Tech giants are expanding into new, uncharted territory - something we’ve seen before with cloud computing. For some, like Amazon, Google and Microsoft, building a public cloud was a natural and logical move and they executed fairly well and have captured the majority market share. Others, like IBM, bought their way in, but could not integrate a foreign product and produce a complete and competitive offering. With regard to the cloud, it seems like the builders won.
Currently, Microsoft and Amazon are buying their way in with huge investments in OpenAI and Anthropic. Meanwhile Meta, Google are focusing on internal development, supplemented by acquiring smaller players to produce their own first-party AI platforms.

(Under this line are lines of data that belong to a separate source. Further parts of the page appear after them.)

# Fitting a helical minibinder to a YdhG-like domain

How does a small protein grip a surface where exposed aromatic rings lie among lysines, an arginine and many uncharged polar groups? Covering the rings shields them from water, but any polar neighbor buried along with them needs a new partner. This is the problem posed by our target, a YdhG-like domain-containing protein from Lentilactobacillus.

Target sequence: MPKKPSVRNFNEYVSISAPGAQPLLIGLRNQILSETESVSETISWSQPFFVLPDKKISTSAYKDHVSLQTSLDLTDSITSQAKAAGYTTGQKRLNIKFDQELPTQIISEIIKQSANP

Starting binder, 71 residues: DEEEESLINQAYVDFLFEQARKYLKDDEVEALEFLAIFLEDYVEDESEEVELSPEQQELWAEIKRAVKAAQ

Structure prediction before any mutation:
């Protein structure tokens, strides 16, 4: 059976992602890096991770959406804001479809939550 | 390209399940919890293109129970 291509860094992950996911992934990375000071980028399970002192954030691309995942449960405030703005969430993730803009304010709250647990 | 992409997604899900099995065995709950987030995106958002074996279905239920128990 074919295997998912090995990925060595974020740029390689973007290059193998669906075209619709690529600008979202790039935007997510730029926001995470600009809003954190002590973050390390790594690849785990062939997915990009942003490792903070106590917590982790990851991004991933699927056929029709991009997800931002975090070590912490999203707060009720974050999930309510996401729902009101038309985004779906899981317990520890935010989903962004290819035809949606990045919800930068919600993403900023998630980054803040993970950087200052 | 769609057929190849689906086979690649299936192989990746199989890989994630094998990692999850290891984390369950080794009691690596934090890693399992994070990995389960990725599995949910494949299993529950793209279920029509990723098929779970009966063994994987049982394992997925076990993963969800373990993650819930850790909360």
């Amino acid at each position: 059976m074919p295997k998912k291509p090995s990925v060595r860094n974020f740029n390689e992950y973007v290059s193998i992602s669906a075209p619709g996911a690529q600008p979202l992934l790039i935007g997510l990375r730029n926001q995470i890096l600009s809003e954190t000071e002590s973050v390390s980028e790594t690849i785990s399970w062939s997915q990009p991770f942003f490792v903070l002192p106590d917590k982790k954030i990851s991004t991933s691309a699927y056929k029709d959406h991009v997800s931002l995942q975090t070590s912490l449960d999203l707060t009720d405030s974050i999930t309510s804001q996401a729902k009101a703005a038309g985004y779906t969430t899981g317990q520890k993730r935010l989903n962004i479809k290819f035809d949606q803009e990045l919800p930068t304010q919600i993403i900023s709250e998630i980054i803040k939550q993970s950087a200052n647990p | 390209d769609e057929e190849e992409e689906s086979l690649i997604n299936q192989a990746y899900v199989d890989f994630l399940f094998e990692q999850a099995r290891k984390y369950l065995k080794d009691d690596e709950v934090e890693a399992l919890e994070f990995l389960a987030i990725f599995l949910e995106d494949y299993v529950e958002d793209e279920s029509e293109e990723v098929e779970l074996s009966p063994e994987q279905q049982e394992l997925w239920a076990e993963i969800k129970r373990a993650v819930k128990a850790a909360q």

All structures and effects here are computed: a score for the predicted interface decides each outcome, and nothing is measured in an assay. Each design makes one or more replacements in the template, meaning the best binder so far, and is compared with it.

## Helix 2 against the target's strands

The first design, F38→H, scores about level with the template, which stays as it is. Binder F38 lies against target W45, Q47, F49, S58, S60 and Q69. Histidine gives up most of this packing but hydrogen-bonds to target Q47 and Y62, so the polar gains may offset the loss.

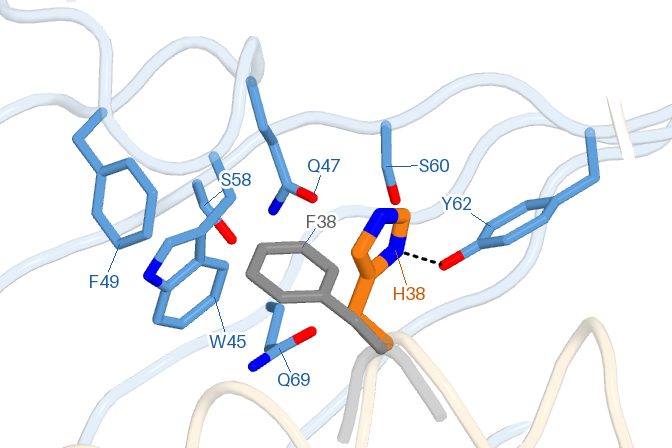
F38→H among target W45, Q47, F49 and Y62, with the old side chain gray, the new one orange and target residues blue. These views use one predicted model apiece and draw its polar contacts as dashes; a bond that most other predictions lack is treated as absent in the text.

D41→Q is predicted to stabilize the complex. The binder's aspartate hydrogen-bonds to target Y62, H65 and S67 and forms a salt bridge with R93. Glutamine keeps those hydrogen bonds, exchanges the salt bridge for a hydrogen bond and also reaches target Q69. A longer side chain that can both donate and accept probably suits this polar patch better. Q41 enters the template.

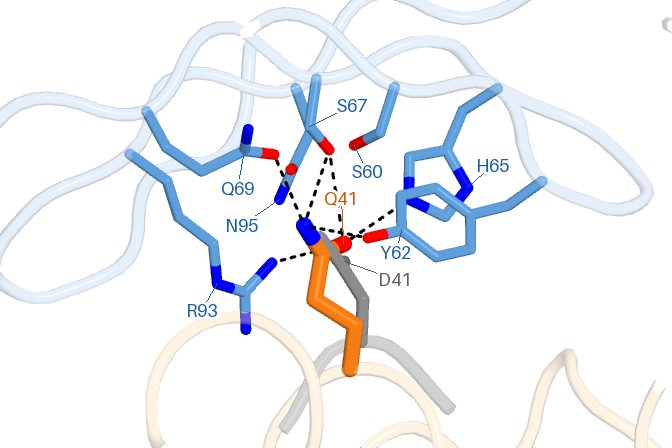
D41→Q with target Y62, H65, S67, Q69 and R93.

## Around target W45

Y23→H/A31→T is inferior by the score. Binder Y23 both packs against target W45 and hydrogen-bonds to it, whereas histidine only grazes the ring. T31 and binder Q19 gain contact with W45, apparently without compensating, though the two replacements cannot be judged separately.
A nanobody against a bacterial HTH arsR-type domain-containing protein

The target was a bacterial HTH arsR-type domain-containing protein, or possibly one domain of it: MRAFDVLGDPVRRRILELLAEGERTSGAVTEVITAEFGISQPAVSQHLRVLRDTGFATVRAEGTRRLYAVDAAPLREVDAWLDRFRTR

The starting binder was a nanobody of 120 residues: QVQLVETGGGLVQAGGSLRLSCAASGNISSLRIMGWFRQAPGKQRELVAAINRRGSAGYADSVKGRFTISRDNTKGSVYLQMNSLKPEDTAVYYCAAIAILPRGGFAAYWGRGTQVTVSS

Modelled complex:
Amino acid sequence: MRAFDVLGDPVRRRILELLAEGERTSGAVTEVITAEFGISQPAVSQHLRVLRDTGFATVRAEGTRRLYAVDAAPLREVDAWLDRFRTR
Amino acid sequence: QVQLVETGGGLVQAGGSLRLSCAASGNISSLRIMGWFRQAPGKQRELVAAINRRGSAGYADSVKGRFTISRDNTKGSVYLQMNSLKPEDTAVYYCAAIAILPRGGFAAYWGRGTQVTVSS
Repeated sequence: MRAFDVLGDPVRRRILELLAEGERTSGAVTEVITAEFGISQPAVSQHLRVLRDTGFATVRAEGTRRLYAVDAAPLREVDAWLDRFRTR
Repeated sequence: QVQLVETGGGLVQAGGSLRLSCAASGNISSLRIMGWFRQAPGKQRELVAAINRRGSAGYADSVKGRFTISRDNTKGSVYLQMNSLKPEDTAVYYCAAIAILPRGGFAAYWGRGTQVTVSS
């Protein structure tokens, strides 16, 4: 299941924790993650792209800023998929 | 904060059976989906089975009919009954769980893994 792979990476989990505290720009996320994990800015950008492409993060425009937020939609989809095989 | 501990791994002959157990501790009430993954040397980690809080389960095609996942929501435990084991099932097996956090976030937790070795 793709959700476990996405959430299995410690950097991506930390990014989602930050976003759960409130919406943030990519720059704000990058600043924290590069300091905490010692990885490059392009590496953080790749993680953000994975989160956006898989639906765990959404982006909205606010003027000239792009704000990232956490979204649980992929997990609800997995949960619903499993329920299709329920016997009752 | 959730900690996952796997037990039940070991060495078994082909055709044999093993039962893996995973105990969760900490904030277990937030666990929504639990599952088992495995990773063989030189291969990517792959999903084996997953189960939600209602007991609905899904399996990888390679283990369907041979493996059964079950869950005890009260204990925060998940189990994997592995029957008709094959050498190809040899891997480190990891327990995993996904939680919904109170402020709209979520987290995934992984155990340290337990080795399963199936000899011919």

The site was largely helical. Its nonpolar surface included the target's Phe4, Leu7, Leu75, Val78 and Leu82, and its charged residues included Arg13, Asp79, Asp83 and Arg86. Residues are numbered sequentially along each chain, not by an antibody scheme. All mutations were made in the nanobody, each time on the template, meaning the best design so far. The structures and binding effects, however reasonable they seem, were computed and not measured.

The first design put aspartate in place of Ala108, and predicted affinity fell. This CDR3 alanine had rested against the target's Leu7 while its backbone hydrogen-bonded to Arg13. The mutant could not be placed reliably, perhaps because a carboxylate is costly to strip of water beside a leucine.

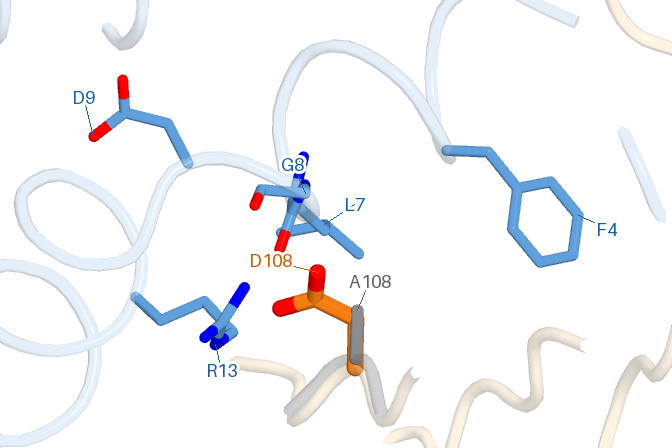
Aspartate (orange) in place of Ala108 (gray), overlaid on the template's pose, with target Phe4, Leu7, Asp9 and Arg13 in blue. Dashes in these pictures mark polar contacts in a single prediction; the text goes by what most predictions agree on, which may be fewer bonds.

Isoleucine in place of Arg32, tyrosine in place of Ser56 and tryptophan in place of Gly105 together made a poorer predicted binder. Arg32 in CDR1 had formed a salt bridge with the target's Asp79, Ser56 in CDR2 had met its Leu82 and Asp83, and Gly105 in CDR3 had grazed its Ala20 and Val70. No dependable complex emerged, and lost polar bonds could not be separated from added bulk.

All the previously mentioned companies are great at writing software, but with AI the hardware component can’t be overstated. Mass market applications running on commodity hardware will serve the general purpose use cases, but the real innovation will come from whomever delivers the tightest integration of proprietary hardware running purpose-written operating systems and applications. Today, Apple does this very well (arguably the best) when it comes to consumer-level general purpose computing. Over time they’ve (mostly) built a platform in the broadest sense of the word: an expansive and integrated hardware/software ecosystem, designed and developed under one roof.
Everyone’s throwing money at AI, but as with the cloud, not all strategies will stick. IBM’s cloud misstep is a cautionary tale—will AI have its own flops?